Task data:
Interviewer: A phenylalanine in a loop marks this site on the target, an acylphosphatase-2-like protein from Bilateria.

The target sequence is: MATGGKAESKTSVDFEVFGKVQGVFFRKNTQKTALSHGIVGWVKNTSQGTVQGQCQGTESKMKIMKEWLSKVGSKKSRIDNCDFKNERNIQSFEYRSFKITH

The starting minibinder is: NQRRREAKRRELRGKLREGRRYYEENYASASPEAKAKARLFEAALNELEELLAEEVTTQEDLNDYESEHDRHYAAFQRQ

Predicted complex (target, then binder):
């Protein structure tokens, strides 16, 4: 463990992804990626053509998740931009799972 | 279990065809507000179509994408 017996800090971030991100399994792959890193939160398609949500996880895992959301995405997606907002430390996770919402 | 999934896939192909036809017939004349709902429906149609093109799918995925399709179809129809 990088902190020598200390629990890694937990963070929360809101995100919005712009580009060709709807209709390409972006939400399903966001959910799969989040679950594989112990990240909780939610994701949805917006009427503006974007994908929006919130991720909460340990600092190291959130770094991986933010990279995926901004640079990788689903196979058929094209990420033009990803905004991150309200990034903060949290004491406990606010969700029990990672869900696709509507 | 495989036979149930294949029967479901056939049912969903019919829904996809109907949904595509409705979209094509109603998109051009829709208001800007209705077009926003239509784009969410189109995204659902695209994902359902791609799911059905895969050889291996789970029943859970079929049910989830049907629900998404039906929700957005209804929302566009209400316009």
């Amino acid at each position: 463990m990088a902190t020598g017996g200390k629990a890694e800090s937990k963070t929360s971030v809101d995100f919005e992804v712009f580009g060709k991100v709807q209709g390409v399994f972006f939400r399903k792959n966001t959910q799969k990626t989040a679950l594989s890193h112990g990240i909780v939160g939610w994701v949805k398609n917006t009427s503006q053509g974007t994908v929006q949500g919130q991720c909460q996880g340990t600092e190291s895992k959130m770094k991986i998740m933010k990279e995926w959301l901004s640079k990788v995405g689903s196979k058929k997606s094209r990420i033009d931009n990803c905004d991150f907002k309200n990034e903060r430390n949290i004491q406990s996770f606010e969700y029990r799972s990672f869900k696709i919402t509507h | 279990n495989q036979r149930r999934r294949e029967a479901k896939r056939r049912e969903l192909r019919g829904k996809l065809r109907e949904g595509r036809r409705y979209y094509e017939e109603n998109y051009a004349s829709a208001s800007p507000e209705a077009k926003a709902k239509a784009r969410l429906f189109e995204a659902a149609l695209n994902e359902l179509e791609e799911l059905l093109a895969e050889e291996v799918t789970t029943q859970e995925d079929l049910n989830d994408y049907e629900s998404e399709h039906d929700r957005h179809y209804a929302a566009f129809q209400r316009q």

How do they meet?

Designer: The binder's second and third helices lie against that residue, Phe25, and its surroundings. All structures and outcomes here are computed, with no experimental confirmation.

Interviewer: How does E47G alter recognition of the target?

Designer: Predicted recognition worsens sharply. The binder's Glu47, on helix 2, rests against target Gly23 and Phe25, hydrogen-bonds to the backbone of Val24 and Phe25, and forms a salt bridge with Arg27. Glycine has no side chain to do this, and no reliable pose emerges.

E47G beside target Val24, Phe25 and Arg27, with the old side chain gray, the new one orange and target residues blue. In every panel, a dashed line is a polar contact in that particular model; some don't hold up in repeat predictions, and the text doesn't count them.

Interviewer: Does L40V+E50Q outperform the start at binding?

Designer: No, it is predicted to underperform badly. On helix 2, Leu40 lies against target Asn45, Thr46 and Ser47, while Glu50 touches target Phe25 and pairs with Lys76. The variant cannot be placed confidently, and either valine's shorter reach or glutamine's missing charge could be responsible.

Assignment: If a line comes after the one with "Predicted complex (target, then", leave it out; reproduce exactly every line of the material from the first up to and including that one.

Answer below:
Interviewer: A phenylalanine in a loop marks this site on the target, an acylphosphatase-2-like protein from Bilateria.

The target sequence is: MATGGKAESKTSVDFEVFGKVQGVFFRKNTQKTALSHGIVGWVKNTSQGTVQGQCQGTESKMKIMKEWLSKVGSKKSRIDNCDFKNERNIQSFEYRSFKITH

The starting minibinder is: NQRRREAKRRELRGKLREGRRYYEENYASASPEAKAKARLFEAALNELEELLAEEVTTQEDLNDYESEHDRHYAAFQRQ

Predicted complex (target, then binder):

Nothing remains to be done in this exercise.